Abstract

Abstract Background The aforementioned service provides specialist intestinal failure care to patients in Leicestershire and surrounding counties. Aim To study the epidemiology of IF cases referred to the service & review outcomes particularly the indications and delivery of parenteral nutrition (PN). To review catheter-related sepsis (CRS) rates and identify areas for improvement. Method Service data from January 2016 to November 2017 was analysed retrospectively. Descriptive and inferential statistical analysis was carried out. Chi-square/ Fisher Exact tests were used to identify significance on categorical data and non-parametric settling was used for qualitative data analysis.
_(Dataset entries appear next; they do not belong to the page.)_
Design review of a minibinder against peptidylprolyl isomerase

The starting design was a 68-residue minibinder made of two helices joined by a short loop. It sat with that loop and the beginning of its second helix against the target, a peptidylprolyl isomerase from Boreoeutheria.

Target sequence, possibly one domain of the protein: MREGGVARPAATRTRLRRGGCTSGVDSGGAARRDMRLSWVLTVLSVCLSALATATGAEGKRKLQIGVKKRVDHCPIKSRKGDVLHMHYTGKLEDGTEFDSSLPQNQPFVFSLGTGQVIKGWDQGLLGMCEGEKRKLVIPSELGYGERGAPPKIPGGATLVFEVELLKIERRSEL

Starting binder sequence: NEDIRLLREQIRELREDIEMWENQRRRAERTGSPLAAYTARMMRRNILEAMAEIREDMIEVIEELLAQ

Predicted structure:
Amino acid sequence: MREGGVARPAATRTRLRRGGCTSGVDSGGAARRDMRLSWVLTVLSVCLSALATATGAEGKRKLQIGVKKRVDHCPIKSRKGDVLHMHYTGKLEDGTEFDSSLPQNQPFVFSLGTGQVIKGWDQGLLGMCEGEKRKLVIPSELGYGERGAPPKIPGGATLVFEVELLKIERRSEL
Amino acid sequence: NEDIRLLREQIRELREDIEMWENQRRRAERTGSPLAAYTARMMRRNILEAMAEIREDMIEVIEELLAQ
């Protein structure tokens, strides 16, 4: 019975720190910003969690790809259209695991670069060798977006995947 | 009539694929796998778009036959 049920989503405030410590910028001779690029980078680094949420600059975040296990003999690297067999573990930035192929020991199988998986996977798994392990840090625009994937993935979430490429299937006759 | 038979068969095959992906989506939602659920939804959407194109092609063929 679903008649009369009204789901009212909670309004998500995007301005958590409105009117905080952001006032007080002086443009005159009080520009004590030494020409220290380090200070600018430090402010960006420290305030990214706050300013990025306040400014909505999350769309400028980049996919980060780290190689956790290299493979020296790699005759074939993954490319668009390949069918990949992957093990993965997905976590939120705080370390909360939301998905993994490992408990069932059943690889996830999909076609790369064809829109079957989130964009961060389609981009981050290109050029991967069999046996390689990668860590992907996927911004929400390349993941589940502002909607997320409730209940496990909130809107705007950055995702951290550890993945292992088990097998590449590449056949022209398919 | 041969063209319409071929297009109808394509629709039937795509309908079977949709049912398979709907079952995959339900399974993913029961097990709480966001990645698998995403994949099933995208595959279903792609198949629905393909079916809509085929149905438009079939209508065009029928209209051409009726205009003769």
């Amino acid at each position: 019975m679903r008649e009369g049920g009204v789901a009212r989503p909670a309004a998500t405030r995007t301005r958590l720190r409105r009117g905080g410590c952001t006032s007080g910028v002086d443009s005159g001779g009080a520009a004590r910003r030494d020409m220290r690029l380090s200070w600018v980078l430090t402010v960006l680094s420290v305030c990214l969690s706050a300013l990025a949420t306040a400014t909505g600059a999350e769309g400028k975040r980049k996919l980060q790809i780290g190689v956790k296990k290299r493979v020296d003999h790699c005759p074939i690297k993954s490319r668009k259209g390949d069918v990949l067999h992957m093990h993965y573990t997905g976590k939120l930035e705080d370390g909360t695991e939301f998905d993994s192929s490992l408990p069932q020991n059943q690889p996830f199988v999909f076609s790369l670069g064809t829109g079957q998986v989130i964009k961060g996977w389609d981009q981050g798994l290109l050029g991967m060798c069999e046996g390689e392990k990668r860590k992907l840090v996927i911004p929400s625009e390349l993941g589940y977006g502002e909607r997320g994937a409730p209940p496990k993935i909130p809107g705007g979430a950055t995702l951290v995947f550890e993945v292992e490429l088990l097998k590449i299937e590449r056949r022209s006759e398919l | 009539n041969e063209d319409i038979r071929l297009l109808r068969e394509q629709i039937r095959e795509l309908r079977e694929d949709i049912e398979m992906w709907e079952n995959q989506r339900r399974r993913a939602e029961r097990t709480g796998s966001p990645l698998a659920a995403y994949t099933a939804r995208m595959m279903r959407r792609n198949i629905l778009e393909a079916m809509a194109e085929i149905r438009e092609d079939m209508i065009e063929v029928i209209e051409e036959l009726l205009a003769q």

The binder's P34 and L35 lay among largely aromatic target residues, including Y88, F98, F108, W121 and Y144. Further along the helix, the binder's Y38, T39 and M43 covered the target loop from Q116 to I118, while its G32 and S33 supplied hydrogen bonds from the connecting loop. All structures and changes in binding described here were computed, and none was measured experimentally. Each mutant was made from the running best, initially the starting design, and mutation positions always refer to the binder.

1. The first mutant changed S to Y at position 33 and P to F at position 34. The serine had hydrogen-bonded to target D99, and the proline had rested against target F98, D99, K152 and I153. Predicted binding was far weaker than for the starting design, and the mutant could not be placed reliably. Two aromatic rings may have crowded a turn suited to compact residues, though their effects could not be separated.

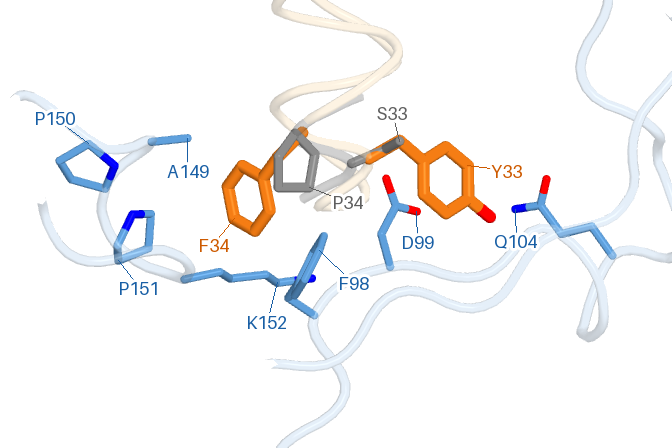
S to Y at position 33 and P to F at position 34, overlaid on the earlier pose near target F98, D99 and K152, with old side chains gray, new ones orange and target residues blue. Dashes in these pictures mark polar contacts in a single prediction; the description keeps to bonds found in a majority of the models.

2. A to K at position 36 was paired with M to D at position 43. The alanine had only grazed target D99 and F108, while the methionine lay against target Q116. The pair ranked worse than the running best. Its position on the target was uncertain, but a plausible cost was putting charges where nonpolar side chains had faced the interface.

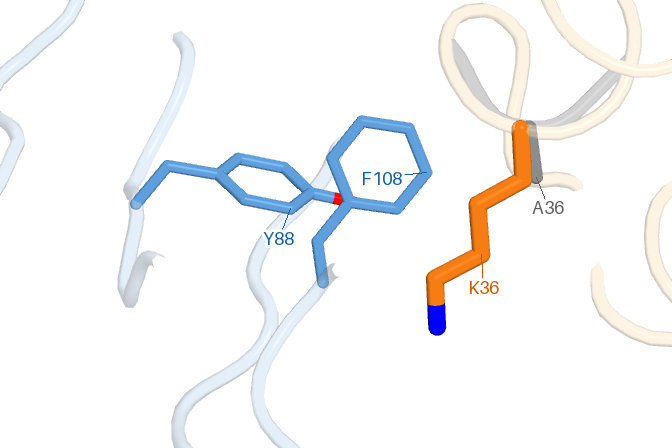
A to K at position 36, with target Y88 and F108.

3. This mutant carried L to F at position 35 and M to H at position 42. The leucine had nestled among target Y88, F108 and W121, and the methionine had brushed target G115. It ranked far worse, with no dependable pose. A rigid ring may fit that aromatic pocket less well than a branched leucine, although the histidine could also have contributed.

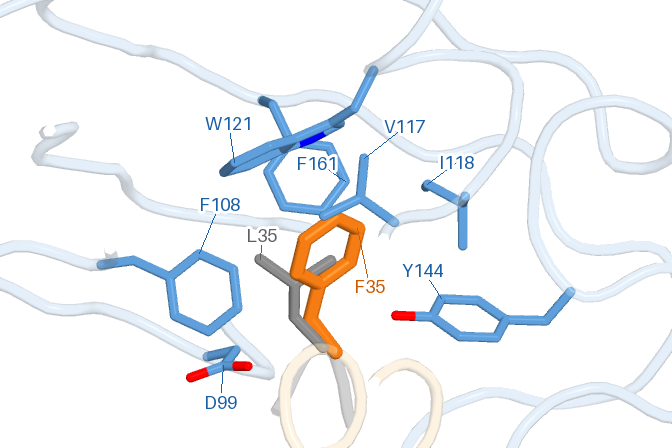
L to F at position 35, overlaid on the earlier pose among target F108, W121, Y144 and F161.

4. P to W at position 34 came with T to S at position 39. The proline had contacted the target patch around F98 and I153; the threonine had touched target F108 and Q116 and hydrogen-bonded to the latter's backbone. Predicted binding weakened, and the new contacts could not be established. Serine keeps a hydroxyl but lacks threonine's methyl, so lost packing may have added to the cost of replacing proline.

Results 365 patients were referred to the service from January 2016 to November 2017. 58% patients had grade I intestinal failure. 34% and 24% referrals were made by the colorectal and hepato-pancreato-biliary (HPB) units respectively. Gut rest (27%) and bowel obstruction (25%) were the most common indications for nutritional support. Duration of PN requirements varied greatly, but most patients (39%) patients required it for up to 7 days. Single lumen PICC line (64%) and cephalic vein (54%) were the most commonly used catheter and site of vascular access respectively. Chronicity of IF and number of vascular catheters required to provide PN were significantly associated with rates of CRS. Conclusions CRS was found to be statistically significantly associated with chronic IF and number of vascular access catheters required to provide PN. Cost implication and morbidity of CRS could be analysed further to identify other ways to provide safer and cost-efficient parental nutrition for patients with intestinal failure.